Redbelly98 said:
It might help if you told us what the actual N, frequency spacing, and frequency range (mininum and maximum) are for your data.
remember that the three parameters are related. you can specify two of the three sort of independently, but the the value of the third is a consequence of the values of the other two.
Please use the time-domain signal to figure N, not the frequency data (see below for explanation.)
but he doesn't know the time-domain signal yet.
one thing, to sort of help how this will sort out, is that theoretically, the continuous Fourier Transform of a gaussian pulse is a gaussian pulse.

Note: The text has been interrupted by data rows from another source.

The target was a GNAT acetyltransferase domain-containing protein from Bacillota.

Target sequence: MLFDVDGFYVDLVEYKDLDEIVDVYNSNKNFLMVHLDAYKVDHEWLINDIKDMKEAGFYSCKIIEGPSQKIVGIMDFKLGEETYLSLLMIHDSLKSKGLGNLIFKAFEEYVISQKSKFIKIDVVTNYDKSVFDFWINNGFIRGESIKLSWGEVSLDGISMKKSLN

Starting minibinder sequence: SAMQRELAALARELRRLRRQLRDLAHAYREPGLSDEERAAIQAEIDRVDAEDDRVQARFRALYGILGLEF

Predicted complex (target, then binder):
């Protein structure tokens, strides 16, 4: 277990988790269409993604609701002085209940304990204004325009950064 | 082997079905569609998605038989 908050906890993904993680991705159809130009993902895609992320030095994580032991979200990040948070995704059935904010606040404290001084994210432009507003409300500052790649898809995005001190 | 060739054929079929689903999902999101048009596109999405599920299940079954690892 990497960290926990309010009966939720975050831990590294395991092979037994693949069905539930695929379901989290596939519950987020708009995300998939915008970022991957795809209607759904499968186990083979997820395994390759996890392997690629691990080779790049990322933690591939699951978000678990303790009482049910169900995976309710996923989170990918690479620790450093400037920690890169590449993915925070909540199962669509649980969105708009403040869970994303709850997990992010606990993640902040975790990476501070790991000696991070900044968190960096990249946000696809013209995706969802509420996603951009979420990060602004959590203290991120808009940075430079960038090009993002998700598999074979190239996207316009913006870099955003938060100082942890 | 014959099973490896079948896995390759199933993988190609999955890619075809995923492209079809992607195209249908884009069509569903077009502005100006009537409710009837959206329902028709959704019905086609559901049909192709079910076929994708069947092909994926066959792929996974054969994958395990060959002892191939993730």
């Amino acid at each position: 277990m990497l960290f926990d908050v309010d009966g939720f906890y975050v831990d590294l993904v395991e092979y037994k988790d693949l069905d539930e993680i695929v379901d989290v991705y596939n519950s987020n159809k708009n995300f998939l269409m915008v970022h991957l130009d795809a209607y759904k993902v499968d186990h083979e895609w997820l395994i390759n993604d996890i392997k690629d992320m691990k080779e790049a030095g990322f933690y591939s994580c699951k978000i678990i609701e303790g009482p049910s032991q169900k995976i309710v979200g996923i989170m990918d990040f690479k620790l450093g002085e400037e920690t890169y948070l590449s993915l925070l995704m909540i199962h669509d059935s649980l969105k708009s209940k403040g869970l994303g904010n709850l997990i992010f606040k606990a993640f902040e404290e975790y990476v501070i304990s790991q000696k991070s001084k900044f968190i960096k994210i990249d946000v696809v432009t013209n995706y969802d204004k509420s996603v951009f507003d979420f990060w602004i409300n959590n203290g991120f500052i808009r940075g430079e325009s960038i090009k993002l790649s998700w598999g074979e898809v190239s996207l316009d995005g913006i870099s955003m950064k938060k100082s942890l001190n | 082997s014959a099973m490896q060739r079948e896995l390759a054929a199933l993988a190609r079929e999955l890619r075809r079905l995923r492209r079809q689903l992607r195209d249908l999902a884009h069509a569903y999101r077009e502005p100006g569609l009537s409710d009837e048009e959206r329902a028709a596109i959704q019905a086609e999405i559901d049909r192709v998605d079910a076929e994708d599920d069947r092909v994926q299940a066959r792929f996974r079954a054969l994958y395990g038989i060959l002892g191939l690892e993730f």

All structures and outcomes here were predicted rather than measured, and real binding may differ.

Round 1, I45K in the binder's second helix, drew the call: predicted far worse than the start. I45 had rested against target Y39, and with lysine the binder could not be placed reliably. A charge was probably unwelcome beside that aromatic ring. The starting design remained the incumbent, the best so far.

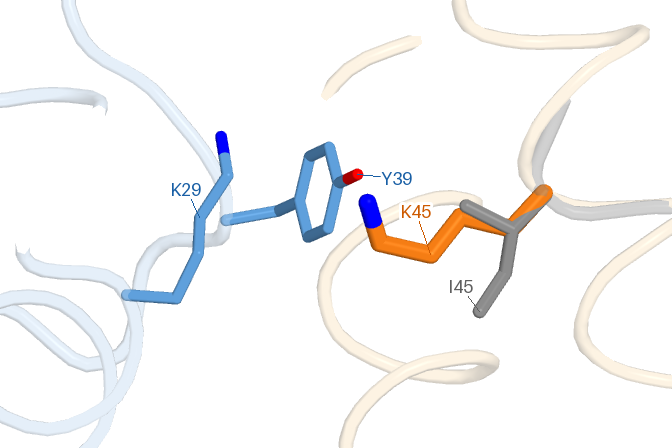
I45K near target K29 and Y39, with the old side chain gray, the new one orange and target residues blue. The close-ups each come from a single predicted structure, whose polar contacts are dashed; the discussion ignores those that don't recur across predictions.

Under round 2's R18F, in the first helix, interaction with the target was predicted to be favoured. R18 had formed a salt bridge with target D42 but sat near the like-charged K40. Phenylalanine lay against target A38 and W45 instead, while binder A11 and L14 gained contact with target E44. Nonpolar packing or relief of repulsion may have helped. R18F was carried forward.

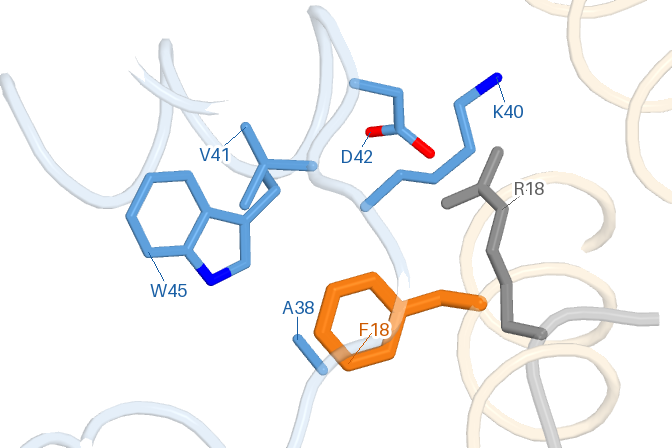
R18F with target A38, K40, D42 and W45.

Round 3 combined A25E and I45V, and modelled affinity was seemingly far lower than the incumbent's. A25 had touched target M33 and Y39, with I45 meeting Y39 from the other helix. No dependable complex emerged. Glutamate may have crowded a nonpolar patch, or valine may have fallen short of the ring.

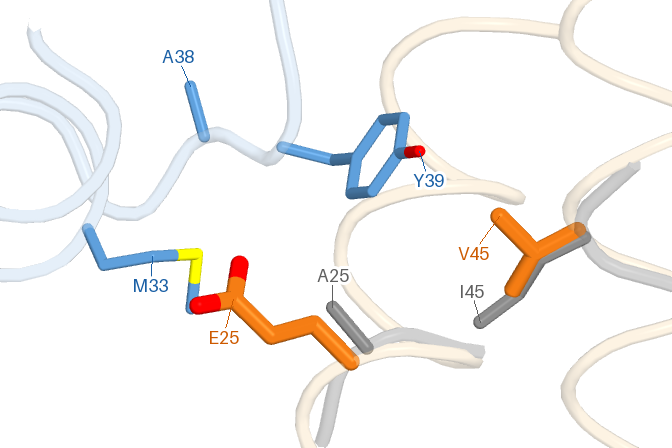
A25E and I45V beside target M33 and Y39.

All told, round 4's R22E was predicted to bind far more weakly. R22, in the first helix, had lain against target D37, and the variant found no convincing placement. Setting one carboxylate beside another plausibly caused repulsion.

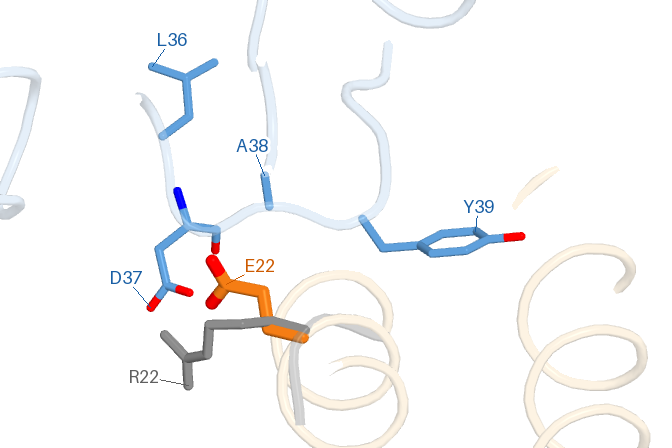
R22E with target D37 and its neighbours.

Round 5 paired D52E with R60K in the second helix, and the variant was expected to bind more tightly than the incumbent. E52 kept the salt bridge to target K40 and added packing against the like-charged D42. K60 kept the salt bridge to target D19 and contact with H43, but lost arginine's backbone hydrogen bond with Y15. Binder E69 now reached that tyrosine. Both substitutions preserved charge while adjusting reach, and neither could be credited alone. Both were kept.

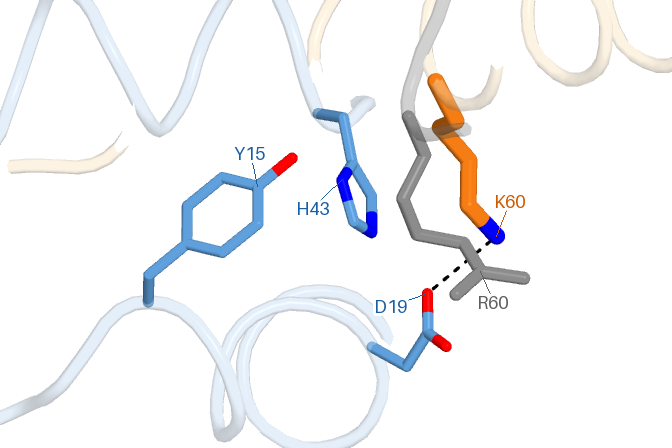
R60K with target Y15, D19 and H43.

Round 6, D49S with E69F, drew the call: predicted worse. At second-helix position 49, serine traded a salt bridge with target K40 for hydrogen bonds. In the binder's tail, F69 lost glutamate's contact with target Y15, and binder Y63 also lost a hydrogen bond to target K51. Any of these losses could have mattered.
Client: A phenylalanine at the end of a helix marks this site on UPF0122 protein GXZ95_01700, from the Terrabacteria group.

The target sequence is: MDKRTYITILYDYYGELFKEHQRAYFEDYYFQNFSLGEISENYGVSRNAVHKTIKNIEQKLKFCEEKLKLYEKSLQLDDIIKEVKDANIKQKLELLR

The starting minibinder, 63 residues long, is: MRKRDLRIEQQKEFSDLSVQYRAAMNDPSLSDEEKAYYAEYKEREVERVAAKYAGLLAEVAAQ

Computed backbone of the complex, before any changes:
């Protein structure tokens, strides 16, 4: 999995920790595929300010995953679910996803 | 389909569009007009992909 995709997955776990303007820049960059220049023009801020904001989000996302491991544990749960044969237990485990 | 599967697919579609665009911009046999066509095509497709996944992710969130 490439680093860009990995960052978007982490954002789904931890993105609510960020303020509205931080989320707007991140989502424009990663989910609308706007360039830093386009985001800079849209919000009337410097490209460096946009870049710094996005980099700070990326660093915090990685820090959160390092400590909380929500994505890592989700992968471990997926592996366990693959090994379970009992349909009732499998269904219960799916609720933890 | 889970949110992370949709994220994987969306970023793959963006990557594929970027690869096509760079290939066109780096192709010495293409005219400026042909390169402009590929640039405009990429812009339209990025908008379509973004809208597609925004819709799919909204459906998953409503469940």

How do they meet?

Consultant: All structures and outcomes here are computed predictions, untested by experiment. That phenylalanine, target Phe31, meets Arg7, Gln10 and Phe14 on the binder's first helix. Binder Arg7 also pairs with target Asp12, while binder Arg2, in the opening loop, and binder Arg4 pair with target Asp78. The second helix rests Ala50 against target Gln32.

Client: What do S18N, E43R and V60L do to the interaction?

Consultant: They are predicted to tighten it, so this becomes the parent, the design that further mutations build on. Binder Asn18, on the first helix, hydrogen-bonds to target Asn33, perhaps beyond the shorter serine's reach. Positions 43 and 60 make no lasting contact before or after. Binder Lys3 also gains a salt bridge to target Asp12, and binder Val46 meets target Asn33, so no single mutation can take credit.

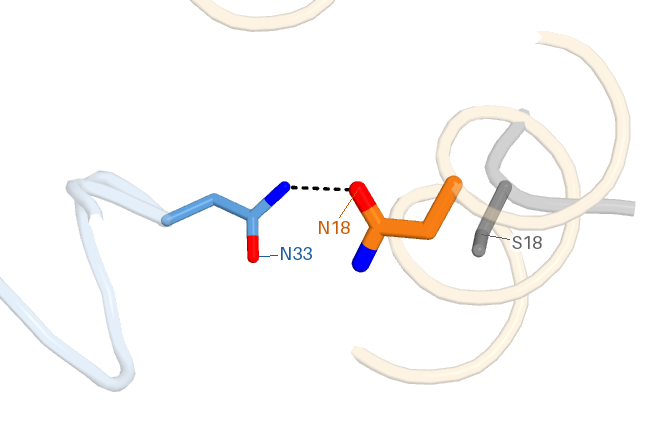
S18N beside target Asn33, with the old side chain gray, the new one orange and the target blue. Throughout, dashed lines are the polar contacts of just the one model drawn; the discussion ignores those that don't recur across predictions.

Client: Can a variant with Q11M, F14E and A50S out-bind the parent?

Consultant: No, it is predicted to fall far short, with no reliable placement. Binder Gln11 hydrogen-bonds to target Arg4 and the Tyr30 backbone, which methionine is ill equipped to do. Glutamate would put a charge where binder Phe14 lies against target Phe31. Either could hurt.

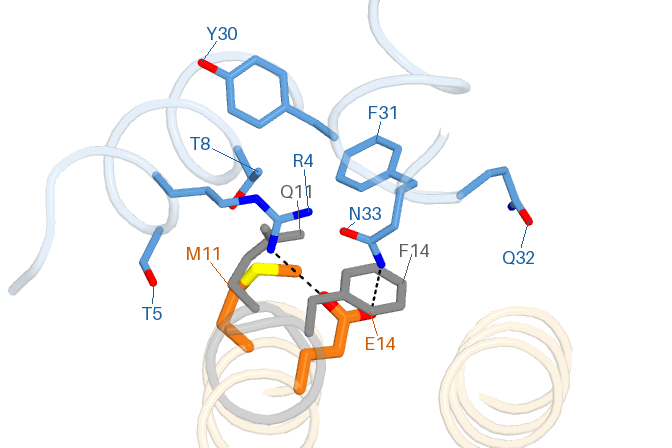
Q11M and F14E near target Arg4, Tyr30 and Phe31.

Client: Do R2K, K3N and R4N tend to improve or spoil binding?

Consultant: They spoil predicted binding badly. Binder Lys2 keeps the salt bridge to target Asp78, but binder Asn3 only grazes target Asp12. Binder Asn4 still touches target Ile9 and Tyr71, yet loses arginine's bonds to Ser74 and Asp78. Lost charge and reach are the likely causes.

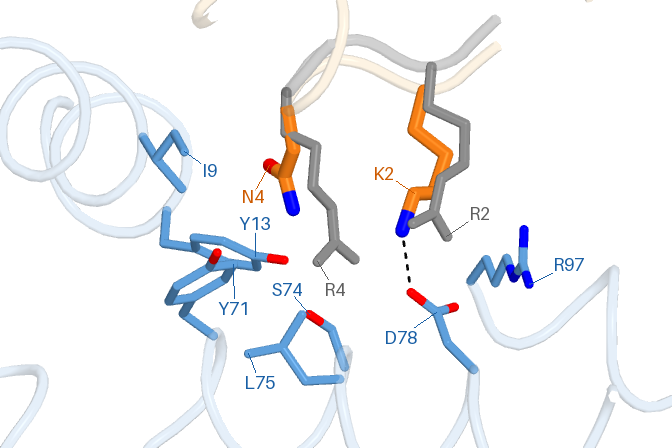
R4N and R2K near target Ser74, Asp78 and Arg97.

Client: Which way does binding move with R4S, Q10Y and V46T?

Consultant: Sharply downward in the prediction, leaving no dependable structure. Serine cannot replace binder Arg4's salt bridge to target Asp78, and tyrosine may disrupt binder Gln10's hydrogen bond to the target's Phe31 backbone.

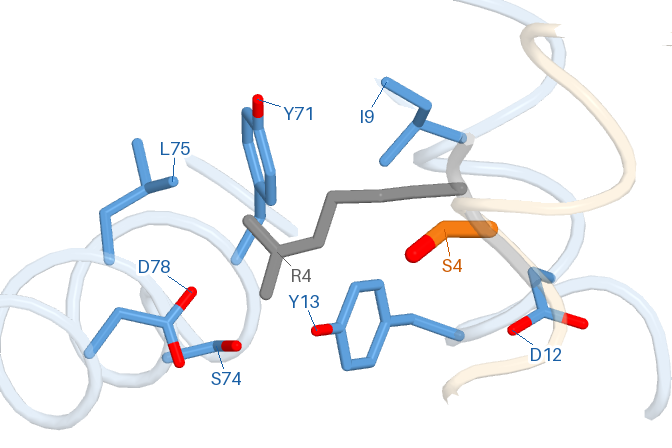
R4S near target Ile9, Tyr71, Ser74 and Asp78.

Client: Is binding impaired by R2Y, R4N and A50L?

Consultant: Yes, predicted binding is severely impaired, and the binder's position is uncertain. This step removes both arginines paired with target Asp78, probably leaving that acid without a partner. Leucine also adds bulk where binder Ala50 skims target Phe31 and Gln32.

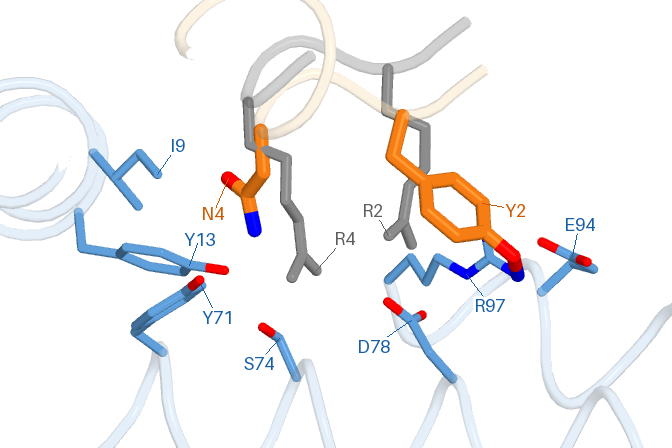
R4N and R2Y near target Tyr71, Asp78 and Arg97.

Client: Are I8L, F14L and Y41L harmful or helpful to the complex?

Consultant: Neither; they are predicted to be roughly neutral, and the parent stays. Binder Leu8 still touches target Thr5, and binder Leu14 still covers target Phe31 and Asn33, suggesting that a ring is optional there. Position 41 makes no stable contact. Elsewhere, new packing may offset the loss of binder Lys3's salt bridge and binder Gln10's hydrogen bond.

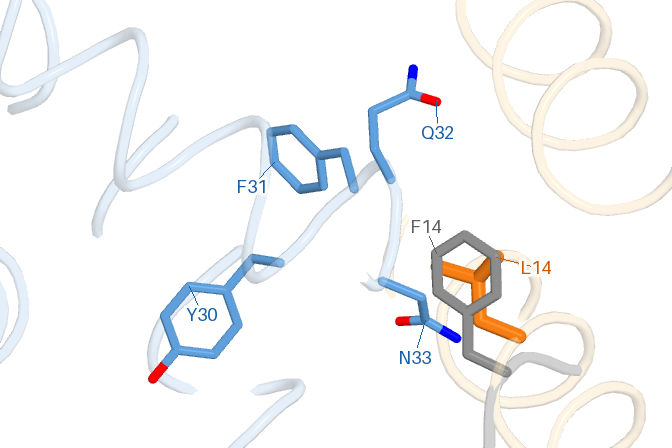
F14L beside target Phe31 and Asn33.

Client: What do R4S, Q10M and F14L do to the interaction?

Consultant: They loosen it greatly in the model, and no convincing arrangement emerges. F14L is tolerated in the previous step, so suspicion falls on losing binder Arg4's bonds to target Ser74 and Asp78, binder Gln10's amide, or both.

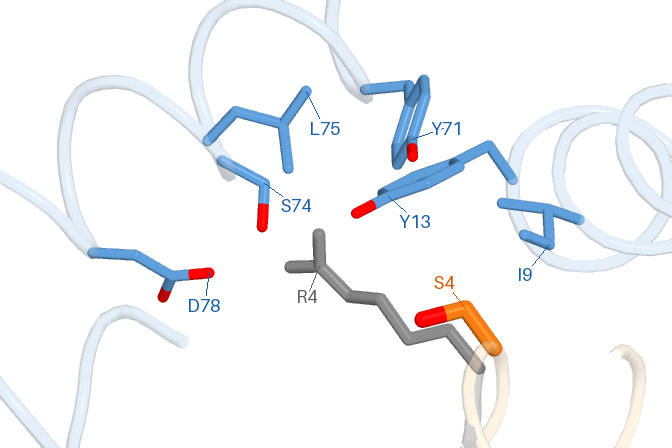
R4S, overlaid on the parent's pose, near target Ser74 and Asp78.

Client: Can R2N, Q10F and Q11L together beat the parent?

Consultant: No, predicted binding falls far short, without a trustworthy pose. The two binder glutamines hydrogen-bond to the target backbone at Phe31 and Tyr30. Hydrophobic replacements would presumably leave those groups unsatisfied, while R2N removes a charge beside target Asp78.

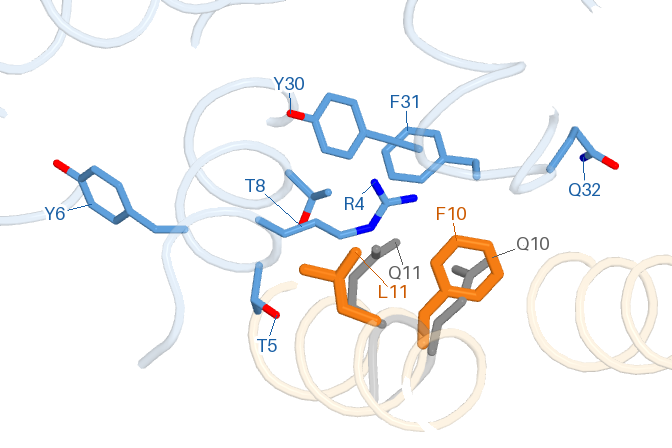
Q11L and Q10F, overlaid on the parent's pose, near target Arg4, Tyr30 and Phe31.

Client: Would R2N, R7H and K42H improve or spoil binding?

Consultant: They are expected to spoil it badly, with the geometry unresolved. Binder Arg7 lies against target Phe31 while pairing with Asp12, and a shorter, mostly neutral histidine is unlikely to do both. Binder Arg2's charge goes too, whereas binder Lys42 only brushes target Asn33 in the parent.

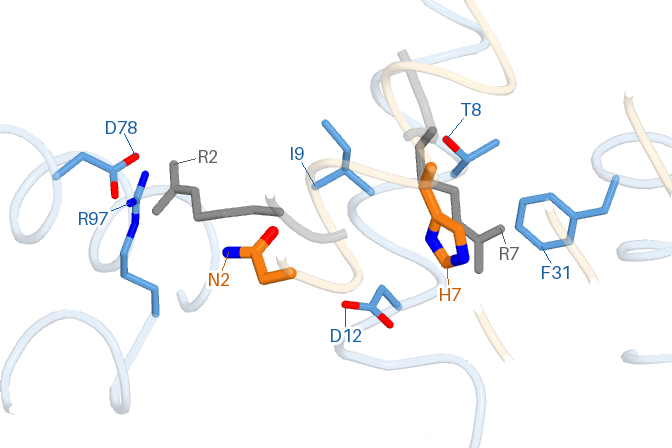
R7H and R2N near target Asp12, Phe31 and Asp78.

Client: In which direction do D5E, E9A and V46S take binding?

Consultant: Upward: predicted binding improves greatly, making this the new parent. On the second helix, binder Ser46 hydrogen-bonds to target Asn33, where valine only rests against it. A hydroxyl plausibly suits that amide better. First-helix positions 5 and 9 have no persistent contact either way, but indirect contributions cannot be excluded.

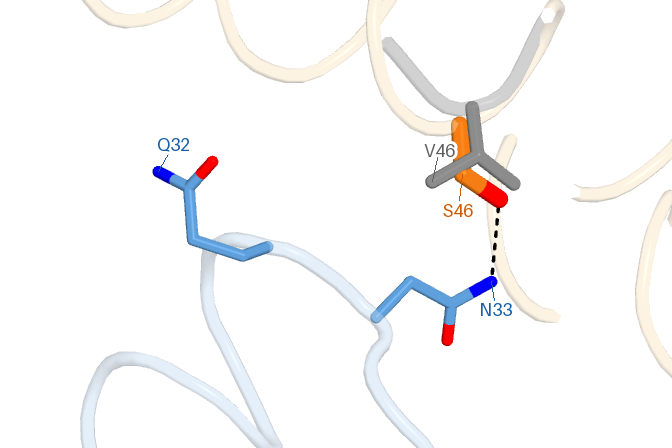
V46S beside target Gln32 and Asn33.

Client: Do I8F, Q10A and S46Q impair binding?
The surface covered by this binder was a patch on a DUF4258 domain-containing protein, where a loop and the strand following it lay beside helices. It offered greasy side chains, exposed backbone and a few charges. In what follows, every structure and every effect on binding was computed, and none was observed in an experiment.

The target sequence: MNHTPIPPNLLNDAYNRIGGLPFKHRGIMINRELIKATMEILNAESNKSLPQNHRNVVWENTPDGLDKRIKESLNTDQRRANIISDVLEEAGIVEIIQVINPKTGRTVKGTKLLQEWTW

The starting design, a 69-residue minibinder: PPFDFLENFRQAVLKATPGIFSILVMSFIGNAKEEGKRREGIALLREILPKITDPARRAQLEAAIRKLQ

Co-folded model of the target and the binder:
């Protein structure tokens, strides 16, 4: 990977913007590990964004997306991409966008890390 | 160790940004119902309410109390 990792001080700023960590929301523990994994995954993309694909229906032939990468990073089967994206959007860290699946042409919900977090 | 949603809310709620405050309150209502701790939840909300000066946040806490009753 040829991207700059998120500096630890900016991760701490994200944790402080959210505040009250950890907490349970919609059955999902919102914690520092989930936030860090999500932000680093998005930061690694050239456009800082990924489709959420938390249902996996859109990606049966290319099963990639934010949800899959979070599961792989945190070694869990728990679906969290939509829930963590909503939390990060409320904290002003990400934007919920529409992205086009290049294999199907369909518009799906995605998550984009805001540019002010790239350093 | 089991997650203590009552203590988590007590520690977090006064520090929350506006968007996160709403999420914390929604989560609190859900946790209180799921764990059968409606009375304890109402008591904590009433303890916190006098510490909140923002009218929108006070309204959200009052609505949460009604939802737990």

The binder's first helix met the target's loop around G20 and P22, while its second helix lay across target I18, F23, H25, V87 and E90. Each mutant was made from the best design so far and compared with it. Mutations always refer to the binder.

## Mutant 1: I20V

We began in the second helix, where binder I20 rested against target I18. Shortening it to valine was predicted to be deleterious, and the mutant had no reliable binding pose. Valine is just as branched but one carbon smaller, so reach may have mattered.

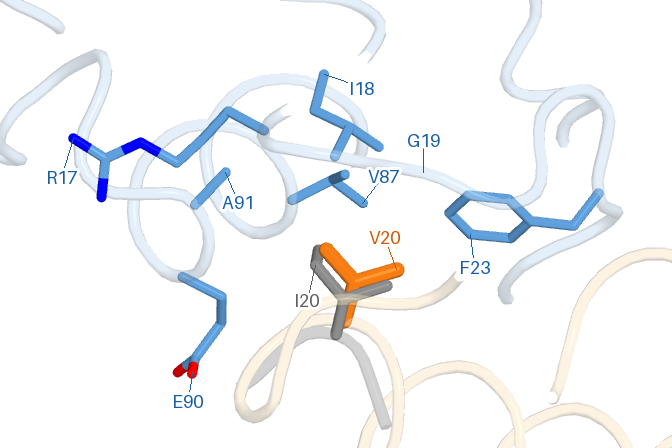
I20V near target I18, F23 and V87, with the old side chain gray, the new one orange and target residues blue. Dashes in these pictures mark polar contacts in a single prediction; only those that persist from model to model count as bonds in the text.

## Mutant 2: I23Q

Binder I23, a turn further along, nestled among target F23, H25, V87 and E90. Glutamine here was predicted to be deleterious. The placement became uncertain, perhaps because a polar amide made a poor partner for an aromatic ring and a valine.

if we define the F.T. as electrical engineers like to:
X(f) \equiv \mathcal{F} \left\{ x(t) \right\} \equiv \int_{-\infty}^{+\infty} x(t) e^{-i 2 \pi f t} dt
with the resulting inverse F.T.:
x(t) \equiv \mathcal{F}^{-1} \left\{ X(f) \right\} = \int_{-\infty}^{+\infty} X(f) e^{i 2 \pi f t} df
then the F.T. of the unit gaussian pulse (centered at zero) is:
\mathcal{F} \left\{ e^{-\pi t^2} \right\} = e^{-\pi f^2}
we EEs commit that to memory (along with the scaling and translation theorems of the F.T.) and we can do
any gaussian pulse centered at any time or frequency, with even imaginary parts which happens when one examines a linearly-swept frequency
"chirp}" signal. a gaussian windowed chirp is just a gaussian, with the right subsitution of scalers and if one "completes the square" in the exponent.
even though i am not suggesting to the OP to
not do the FFT and use the theoretical F.T., the OP should know what to expect coming out of FFT (or iFFT, in this case), because if it is radically different, the range or spacing or size of
N is not good enough. the FFT should approximate the theoretical F.T. if one sets it up correctly.